Much było w kancelarii jak w oborze. Wszystkie ściany, popstrzone od nich, straciły swój dawny kolor. Również popstrzone było szkło na obrazie wiszącym nad stołem, papier, pieczęcie, krucyfiks i urzędowe księgi wójtowskie.

Muchy łaziły i po wójcie, tak jakby po jakim zwyczajnym sobie ławniku, ale szczególniej nęciła je wypomadowana, woniejąca goździkami głowa pana Zołzikiewicza… Nad tą głową unosił się ich cały rój: siadały na rozbiorze włosów tworząc żywe, ruchome, czarne plamy.
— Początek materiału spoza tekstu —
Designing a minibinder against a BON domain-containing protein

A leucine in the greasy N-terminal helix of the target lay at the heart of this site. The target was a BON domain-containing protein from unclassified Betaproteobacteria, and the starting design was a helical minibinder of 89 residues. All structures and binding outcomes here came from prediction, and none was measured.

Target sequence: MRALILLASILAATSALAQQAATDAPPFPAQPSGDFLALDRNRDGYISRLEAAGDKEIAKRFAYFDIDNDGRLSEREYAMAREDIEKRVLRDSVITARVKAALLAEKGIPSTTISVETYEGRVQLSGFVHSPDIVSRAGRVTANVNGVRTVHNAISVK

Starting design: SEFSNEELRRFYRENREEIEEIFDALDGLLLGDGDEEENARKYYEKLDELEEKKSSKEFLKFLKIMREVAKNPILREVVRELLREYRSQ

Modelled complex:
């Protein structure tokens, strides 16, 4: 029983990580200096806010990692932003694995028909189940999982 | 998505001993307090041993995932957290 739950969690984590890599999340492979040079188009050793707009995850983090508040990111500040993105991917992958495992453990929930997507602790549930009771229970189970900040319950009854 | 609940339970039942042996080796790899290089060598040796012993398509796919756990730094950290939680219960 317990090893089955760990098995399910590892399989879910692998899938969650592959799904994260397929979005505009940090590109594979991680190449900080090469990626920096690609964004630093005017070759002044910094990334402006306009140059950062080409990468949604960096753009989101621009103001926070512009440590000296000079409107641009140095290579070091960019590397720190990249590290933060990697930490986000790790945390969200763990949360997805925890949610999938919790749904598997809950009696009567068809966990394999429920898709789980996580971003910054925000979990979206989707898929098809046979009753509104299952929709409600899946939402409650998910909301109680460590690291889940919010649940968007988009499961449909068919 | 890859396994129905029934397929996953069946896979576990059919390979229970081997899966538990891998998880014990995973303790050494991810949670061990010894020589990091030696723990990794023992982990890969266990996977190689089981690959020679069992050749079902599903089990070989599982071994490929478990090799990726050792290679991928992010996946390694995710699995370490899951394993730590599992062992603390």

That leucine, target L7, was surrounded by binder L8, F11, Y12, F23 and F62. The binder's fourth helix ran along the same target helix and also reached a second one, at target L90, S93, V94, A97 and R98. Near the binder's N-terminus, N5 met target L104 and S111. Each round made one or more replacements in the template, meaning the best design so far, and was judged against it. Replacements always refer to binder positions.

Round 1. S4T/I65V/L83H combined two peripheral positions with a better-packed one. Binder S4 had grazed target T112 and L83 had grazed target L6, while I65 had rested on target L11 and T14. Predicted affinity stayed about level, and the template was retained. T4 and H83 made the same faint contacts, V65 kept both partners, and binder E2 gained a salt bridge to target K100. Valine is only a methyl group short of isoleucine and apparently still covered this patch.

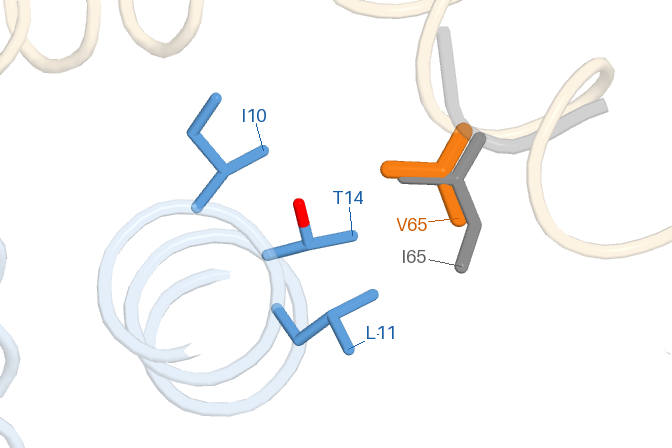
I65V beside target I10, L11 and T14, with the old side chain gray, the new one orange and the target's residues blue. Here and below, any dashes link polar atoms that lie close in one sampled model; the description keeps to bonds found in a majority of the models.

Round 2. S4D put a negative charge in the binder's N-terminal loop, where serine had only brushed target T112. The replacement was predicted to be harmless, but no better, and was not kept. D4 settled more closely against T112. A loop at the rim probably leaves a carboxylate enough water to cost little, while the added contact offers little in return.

Pan Zołzikiewicz podnosił od czasu do czasu ostrożnie rękę, a potem spuszczał ją nagle; dawał się słyszeć plask dłoni o głowę, rój wzbijał się, brzęcząc, w powietrze, a pan Zołzikiewicz, schyliwszy czuprynę, wybierał palcami trupy z włosów i zrzucał je na ziemię.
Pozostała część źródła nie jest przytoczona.